WHAT YOU ARE ASKED TO DO:
Go through the material below, count the lines with the word "bonds", and reply with the count alone.

SUPPLIED ENTRIES:
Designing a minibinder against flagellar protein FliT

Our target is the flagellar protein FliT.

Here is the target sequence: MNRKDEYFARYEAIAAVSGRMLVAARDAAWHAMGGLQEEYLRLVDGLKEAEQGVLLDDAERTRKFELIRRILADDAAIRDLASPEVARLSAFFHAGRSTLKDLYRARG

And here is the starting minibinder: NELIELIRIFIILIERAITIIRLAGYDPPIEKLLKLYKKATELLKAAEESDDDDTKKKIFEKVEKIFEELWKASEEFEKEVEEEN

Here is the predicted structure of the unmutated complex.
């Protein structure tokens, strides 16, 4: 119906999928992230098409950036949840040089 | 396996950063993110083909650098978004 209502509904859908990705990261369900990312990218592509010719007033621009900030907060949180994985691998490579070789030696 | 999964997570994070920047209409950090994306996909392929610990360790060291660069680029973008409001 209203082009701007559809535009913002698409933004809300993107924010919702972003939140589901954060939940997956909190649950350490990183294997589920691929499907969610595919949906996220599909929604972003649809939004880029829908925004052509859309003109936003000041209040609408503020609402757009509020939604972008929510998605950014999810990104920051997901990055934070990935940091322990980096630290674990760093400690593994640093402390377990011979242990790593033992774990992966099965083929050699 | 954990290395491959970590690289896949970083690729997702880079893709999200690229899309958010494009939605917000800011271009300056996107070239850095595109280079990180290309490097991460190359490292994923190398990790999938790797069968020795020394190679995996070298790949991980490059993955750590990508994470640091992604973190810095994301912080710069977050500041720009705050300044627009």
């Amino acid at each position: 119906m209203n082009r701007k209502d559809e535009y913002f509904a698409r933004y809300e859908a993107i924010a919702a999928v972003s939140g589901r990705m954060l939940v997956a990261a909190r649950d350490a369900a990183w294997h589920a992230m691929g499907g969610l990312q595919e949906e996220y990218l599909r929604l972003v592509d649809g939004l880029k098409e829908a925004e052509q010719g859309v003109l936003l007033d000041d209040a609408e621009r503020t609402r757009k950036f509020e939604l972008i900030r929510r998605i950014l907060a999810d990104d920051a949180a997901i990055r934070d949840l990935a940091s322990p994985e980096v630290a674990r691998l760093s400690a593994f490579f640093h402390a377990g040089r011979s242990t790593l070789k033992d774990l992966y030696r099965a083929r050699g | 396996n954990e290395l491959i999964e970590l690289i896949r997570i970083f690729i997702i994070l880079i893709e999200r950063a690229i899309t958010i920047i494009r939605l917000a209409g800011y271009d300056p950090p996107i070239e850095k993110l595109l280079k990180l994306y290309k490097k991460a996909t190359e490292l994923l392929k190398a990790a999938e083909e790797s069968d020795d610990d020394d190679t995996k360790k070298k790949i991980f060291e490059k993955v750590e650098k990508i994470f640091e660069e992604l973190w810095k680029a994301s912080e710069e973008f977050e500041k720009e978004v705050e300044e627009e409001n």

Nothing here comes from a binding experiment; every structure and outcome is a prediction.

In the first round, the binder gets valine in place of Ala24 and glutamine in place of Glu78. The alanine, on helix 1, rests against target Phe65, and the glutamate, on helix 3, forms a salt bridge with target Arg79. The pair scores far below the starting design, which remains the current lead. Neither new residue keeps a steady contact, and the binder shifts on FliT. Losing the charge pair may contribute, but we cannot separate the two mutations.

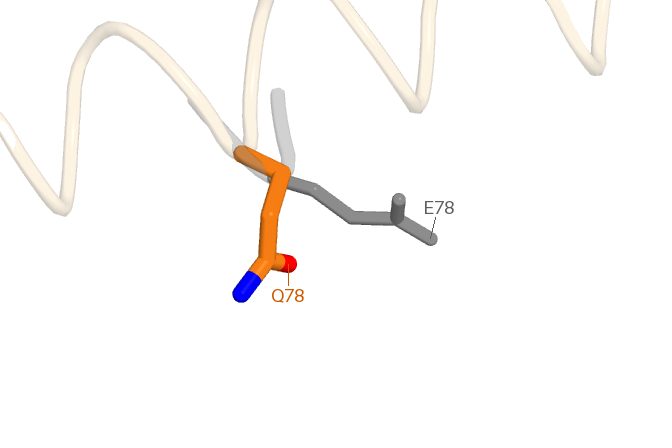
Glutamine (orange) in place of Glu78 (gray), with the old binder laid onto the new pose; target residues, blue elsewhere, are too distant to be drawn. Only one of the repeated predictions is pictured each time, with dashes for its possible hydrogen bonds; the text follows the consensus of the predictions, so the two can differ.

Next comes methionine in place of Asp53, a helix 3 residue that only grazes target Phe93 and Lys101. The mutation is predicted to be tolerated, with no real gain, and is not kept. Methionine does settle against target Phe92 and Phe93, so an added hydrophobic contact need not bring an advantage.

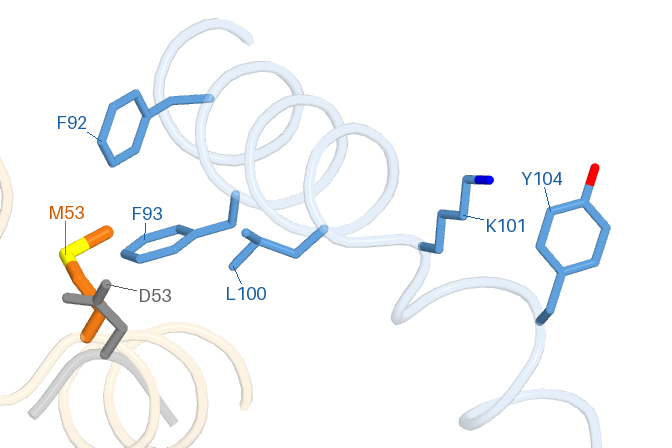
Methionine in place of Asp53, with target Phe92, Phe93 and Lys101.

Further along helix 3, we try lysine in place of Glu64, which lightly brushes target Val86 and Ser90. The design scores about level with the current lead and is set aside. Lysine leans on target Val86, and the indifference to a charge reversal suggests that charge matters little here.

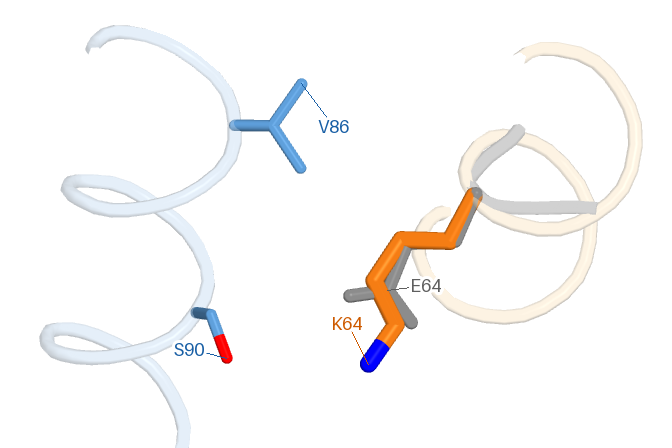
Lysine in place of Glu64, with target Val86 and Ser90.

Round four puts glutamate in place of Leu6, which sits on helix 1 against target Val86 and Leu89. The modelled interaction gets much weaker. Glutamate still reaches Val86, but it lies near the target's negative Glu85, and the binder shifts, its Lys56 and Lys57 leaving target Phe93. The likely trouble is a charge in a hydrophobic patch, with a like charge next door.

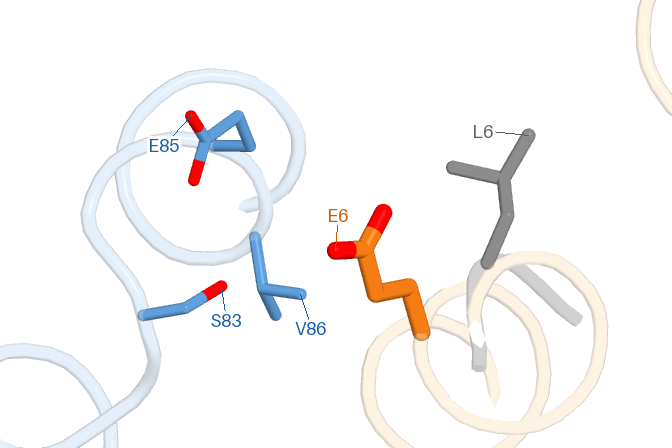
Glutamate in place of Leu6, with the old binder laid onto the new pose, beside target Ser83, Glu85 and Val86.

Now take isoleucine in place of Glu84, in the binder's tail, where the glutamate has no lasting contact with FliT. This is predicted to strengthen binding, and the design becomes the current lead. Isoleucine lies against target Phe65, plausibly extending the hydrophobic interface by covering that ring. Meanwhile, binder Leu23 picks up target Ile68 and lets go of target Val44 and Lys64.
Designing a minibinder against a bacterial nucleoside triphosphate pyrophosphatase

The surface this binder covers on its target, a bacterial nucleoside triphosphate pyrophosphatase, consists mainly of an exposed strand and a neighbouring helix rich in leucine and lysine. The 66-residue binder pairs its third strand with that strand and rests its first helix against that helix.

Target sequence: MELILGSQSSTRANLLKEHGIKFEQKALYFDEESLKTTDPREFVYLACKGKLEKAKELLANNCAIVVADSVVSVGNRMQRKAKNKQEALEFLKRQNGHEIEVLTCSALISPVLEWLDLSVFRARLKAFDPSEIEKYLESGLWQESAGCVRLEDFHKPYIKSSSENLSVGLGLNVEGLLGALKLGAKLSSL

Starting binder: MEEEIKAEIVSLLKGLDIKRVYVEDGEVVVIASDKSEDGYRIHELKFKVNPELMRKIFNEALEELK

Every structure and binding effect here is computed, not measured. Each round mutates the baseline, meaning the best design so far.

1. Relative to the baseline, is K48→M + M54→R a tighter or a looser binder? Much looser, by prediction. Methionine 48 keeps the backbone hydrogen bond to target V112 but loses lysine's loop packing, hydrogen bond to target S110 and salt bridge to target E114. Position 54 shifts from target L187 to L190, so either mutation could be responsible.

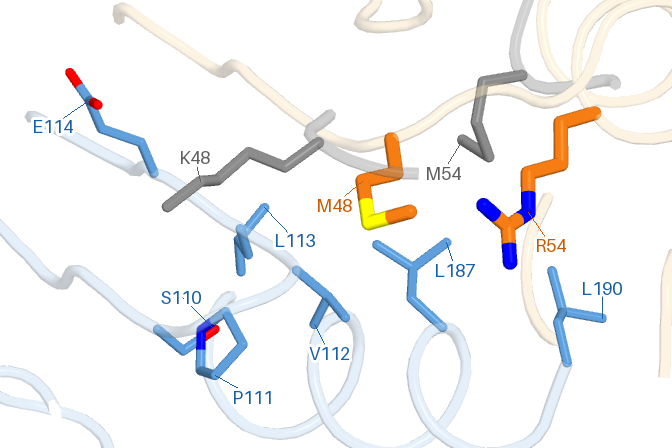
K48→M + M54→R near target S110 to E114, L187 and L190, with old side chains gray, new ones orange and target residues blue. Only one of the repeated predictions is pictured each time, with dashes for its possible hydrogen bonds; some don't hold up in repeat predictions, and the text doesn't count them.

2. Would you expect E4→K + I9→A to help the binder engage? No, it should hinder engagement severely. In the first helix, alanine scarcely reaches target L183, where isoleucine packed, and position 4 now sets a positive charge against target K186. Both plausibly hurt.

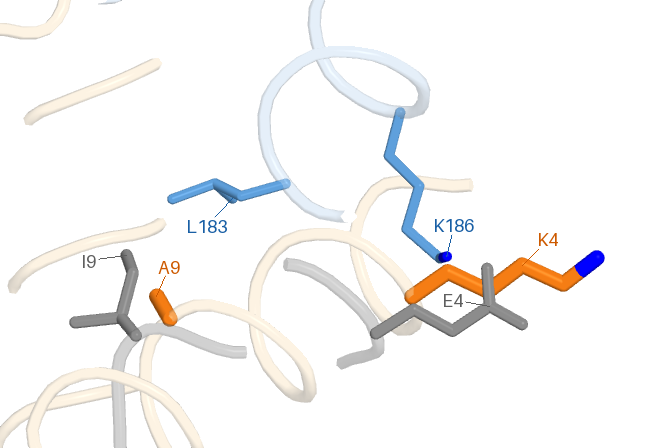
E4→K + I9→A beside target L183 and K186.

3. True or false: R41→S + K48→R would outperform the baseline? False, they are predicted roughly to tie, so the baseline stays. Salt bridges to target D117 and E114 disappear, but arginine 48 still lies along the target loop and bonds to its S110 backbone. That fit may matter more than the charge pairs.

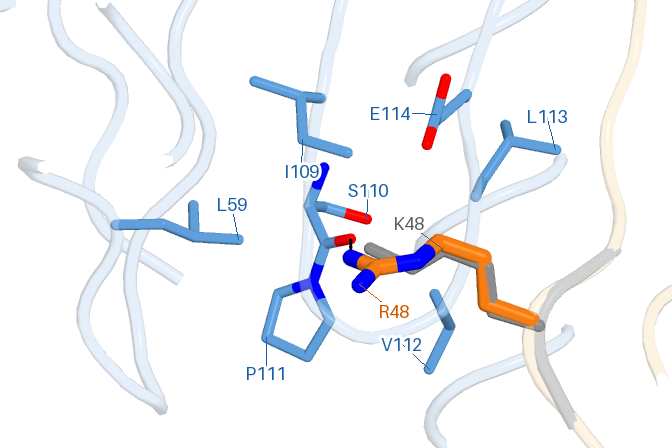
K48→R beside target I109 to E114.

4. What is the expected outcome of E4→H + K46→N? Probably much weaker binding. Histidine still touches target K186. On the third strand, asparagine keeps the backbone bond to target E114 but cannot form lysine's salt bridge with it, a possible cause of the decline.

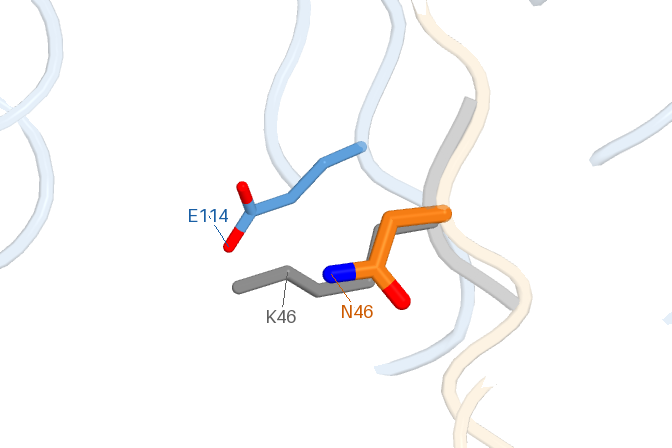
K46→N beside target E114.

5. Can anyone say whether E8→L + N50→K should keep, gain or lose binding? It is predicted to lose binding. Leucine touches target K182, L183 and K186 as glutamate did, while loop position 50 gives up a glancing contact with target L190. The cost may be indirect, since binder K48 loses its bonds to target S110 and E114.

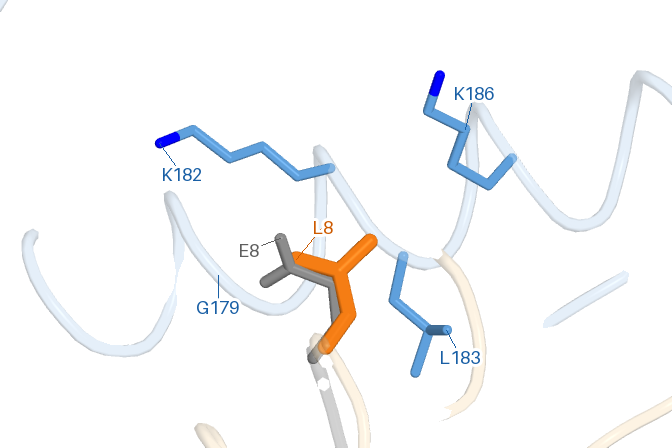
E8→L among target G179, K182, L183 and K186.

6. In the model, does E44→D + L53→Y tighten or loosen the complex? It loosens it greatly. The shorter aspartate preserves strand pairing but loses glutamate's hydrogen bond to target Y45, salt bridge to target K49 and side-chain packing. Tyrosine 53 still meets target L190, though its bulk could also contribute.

THE ANSWER:
4